■ EXCERPTED RECORDS ■
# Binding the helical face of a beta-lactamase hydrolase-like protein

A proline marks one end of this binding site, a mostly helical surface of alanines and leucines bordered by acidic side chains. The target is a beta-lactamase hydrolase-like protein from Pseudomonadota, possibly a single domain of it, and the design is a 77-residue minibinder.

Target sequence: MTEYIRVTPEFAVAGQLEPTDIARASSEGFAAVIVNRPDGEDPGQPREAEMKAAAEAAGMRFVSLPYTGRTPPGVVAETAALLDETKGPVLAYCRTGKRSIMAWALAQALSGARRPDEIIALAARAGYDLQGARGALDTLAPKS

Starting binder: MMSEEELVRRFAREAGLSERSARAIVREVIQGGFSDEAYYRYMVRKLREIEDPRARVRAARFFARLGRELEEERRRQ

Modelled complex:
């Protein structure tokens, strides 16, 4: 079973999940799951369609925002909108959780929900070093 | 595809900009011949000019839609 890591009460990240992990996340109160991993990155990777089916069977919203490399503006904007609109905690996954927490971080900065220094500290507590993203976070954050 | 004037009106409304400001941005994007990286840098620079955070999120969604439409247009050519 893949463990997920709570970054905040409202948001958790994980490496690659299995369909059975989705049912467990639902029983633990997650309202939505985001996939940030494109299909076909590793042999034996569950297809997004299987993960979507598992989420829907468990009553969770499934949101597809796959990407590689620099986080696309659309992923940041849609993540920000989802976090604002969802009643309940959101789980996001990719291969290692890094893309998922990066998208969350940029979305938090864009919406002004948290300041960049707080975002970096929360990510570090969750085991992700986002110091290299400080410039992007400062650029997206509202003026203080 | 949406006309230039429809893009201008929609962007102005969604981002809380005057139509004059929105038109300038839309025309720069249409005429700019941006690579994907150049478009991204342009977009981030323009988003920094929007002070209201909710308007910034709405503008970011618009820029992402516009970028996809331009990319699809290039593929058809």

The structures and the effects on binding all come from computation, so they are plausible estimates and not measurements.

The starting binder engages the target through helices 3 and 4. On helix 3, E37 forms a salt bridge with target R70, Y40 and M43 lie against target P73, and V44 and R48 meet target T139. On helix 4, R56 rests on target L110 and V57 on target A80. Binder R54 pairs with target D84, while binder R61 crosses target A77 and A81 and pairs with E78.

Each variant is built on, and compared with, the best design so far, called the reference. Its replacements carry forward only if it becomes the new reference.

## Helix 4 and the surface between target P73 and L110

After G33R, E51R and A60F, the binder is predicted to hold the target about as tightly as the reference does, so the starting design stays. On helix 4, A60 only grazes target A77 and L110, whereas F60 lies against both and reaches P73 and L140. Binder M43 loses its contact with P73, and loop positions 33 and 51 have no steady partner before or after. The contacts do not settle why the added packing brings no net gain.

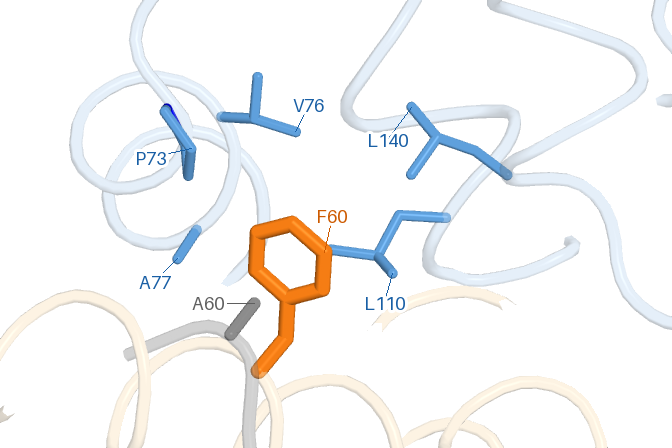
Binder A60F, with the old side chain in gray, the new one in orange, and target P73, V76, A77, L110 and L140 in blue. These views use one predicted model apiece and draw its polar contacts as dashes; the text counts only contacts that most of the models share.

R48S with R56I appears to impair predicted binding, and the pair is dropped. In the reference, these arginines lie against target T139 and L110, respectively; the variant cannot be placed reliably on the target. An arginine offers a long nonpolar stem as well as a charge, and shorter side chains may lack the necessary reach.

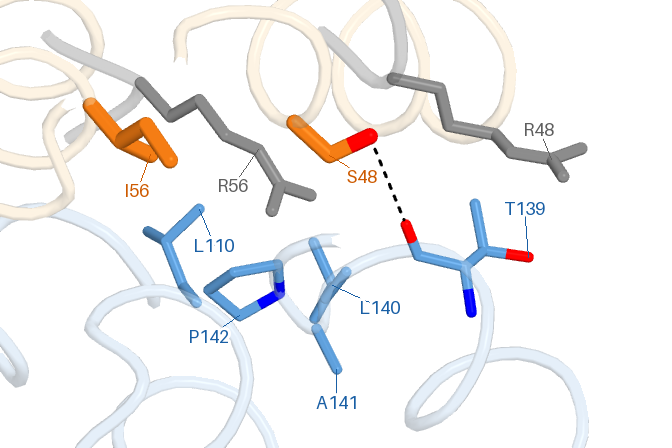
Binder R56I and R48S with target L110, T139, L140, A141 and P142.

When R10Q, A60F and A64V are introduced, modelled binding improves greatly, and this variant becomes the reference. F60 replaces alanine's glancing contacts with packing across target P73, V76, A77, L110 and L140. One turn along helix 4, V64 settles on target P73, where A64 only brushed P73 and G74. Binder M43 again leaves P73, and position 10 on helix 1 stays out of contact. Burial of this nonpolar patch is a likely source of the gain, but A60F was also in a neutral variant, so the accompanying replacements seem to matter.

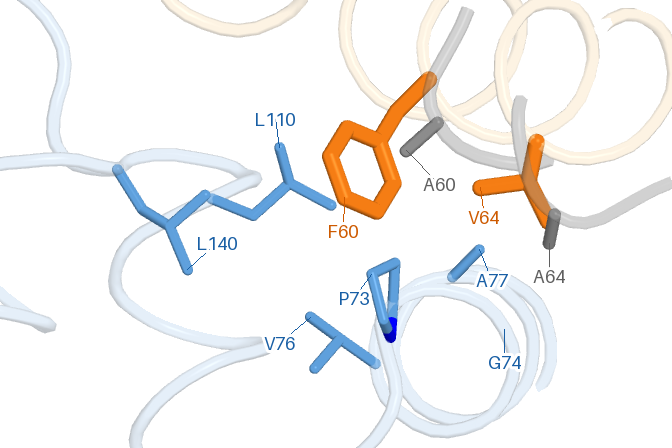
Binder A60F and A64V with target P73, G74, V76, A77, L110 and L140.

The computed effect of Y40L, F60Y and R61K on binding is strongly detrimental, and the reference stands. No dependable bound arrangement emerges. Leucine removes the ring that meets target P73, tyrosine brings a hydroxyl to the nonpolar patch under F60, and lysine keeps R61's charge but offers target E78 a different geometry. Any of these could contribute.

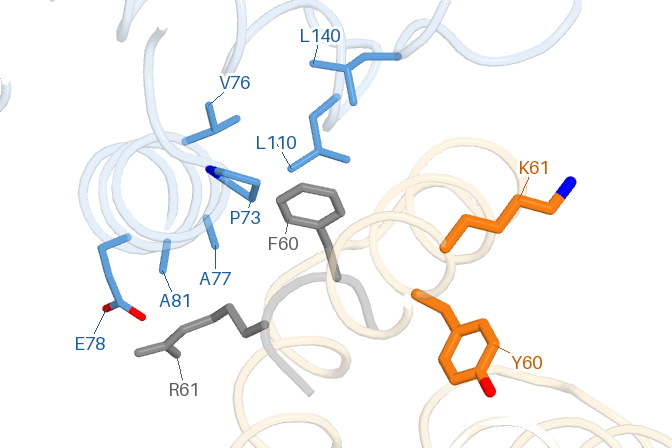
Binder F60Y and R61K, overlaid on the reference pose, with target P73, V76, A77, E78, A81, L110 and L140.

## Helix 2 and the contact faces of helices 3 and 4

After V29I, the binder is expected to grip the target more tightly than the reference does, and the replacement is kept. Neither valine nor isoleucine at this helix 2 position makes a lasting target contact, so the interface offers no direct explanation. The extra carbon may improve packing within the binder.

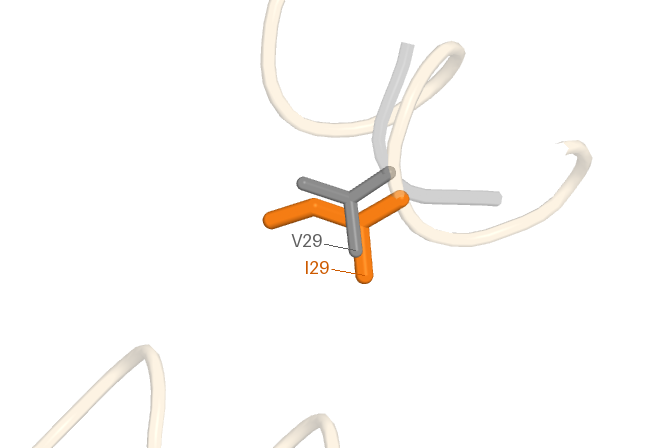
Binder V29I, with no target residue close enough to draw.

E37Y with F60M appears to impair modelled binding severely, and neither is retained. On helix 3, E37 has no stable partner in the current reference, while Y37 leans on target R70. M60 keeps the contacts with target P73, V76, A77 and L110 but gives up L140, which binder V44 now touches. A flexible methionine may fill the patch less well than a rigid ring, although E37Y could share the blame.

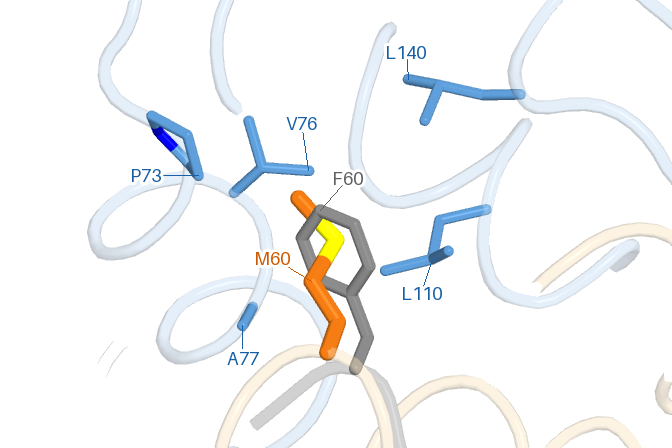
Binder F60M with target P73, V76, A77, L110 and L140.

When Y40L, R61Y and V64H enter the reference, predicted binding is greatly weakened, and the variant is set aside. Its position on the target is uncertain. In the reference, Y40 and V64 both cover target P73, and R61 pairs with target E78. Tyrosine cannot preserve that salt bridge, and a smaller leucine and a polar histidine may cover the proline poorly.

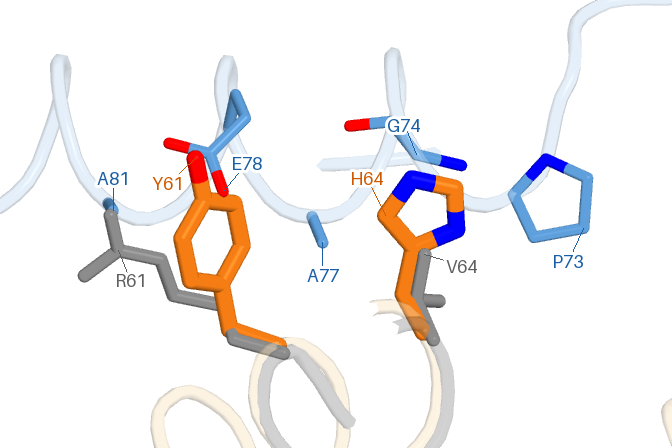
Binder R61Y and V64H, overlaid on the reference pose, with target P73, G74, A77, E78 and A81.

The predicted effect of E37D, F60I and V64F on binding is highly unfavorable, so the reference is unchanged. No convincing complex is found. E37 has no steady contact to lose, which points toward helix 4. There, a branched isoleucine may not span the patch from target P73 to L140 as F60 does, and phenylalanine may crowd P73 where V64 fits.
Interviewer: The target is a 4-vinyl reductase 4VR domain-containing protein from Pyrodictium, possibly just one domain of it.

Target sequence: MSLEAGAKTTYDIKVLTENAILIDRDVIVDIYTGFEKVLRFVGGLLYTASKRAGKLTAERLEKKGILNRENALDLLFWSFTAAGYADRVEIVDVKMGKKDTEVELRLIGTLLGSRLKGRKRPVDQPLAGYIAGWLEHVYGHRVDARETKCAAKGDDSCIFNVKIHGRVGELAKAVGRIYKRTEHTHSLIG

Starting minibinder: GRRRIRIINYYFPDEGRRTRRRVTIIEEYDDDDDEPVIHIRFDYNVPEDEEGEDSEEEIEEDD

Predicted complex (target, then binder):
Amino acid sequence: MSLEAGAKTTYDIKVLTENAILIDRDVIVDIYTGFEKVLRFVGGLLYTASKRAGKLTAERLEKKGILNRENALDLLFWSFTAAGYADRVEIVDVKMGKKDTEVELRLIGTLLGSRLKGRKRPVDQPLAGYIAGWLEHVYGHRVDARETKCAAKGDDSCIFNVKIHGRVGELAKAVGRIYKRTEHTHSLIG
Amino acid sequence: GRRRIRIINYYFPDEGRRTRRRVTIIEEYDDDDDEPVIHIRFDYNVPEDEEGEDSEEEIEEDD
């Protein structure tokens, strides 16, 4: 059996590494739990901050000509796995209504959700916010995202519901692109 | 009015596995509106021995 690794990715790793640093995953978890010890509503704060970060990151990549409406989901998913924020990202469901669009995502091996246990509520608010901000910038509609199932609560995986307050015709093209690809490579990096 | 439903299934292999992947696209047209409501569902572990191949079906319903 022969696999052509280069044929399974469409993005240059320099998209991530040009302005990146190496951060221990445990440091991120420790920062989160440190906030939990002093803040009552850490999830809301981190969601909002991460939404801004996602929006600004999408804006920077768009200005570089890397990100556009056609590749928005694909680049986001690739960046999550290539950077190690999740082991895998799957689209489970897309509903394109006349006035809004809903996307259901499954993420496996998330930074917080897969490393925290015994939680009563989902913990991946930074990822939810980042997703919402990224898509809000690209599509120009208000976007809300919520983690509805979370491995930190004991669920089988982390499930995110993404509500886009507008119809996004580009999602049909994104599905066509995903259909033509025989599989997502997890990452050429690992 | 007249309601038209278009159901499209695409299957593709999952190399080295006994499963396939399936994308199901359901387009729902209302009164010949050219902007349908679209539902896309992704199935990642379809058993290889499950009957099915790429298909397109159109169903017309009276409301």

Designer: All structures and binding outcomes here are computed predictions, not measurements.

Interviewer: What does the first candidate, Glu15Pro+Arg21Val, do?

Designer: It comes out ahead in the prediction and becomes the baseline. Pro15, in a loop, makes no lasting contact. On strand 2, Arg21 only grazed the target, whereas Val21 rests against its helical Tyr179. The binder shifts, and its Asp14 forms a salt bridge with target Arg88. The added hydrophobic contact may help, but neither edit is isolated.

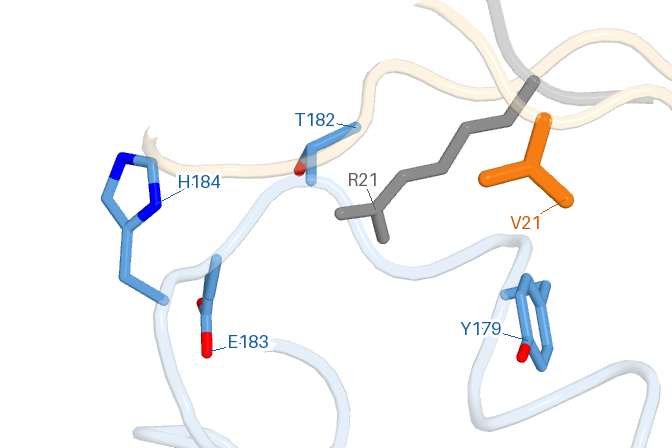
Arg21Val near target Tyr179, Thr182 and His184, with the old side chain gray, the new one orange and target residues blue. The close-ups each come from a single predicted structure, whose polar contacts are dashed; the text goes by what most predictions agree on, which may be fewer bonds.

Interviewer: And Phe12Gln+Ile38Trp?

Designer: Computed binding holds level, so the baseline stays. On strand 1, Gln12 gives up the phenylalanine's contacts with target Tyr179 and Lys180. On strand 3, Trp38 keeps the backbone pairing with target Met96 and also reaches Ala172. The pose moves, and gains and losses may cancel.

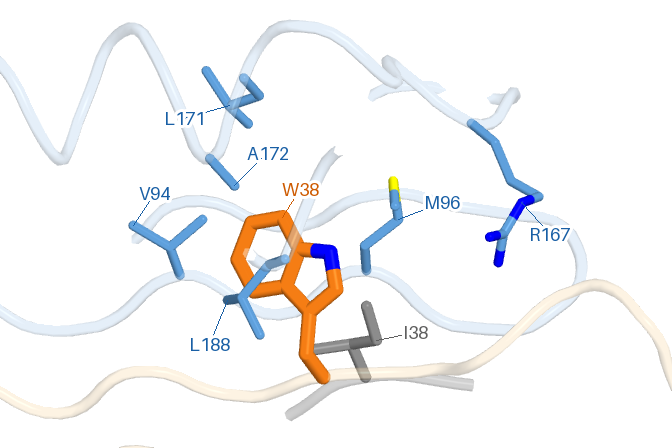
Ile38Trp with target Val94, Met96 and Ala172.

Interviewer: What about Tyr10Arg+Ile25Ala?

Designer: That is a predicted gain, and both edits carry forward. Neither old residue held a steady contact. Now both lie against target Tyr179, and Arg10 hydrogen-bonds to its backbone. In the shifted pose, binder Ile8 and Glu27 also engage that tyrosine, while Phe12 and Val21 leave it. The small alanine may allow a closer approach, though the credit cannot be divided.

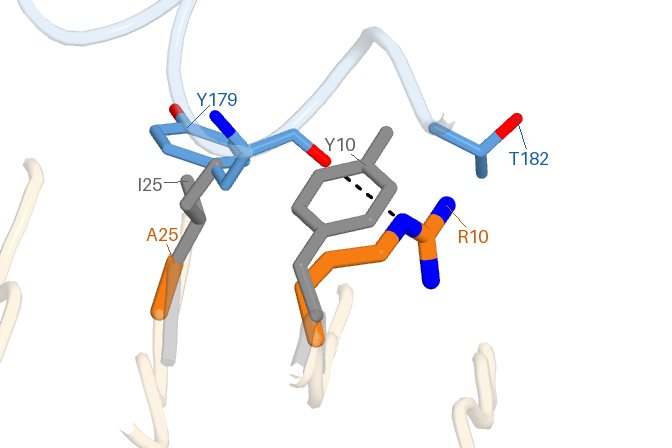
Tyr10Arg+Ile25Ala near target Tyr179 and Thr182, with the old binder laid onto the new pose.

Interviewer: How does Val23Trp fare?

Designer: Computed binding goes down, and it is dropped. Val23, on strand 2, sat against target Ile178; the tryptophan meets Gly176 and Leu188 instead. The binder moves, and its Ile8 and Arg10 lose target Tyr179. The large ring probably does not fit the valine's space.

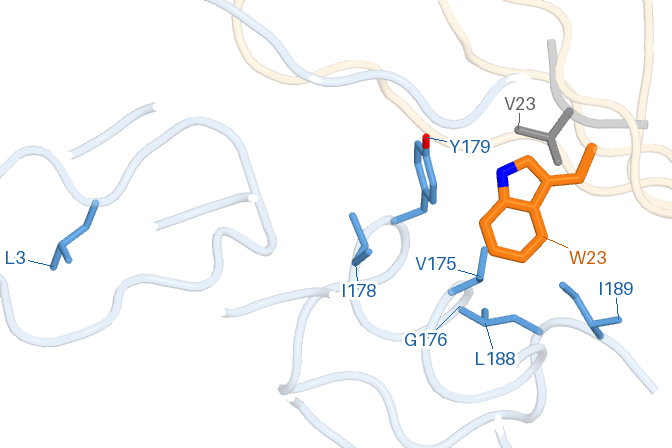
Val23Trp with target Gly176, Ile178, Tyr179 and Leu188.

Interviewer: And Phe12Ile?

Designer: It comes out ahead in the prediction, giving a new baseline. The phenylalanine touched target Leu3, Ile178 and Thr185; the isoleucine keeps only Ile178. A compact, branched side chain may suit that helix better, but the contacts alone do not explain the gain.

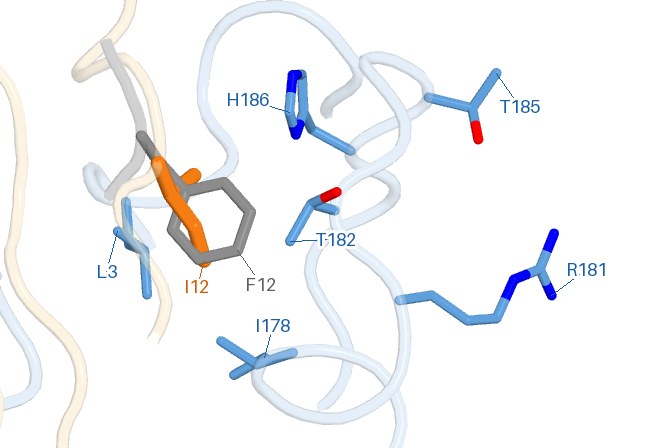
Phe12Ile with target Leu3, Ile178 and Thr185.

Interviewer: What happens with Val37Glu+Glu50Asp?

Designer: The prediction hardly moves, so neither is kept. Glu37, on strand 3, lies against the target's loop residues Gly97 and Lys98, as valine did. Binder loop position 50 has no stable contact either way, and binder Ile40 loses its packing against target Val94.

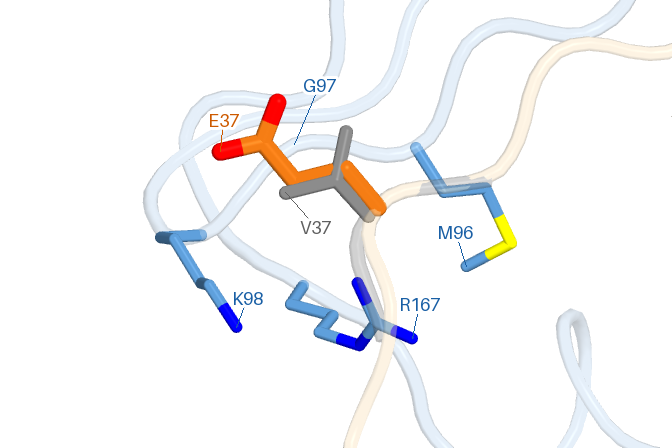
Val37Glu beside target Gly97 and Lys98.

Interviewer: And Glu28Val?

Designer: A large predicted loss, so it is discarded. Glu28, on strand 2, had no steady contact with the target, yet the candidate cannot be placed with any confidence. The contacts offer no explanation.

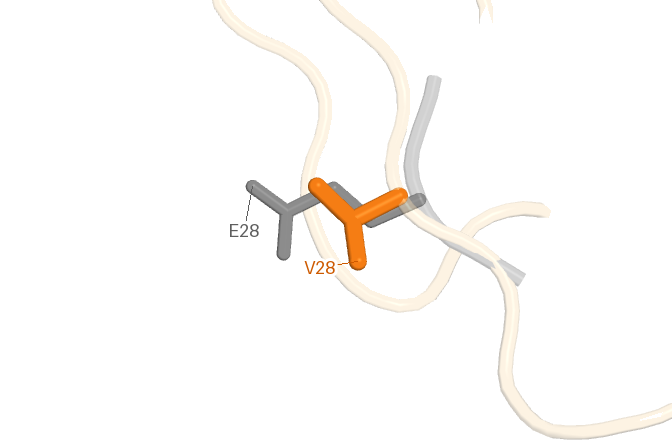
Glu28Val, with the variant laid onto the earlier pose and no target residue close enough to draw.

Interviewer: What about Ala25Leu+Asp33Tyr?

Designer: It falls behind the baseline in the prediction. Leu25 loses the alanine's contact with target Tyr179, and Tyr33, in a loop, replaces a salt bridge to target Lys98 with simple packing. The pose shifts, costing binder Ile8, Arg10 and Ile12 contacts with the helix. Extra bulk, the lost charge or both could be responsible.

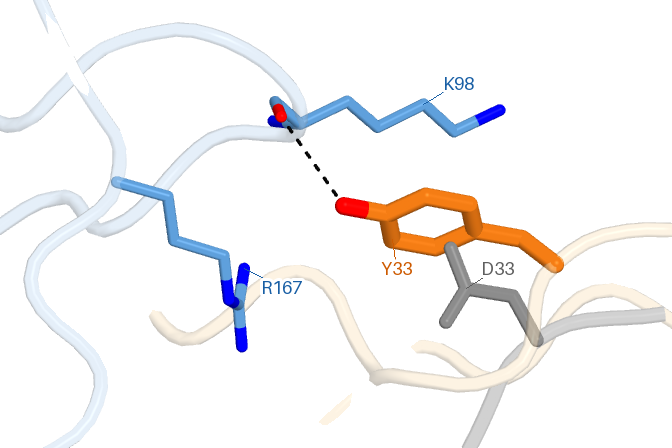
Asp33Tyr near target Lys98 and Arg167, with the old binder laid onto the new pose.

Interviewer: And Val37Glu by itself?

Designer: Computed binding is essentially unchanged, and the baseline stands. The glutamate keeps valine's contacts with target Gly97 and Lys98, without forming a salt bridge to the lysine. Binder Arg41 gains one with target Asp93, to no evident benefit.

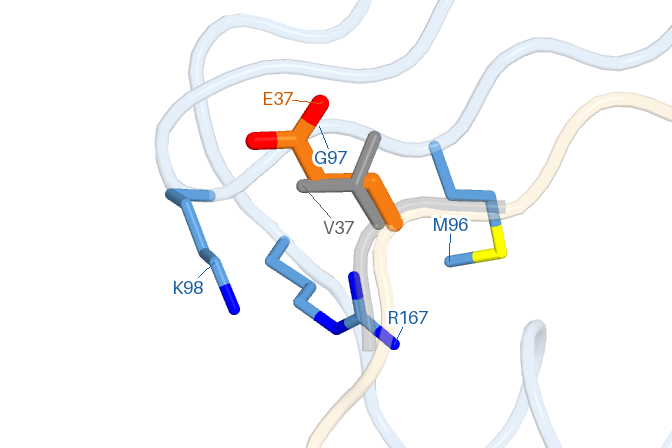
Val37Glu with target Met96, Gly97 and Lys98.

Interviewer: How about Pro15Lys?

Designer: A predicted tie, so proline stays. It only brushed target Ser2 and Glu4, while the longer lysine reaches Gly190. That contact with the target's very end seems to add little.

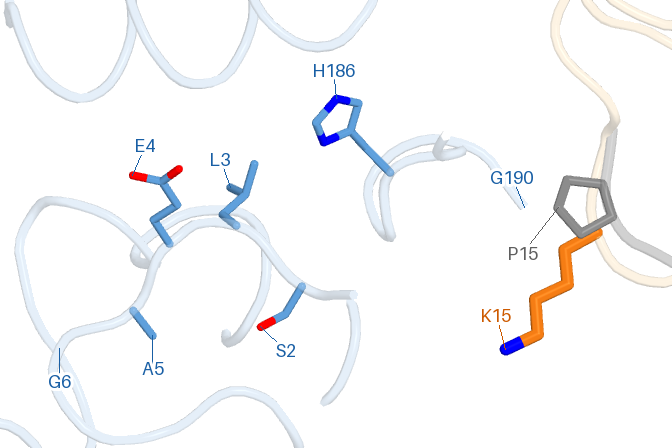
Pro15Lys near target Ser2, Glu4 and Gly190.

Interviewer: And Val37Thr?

■ AIM OF THE EXERCISE ■
What is needed is the number of lines in the data that contain "lasting", given with nothing else.

■ TASK ANSWER ■
2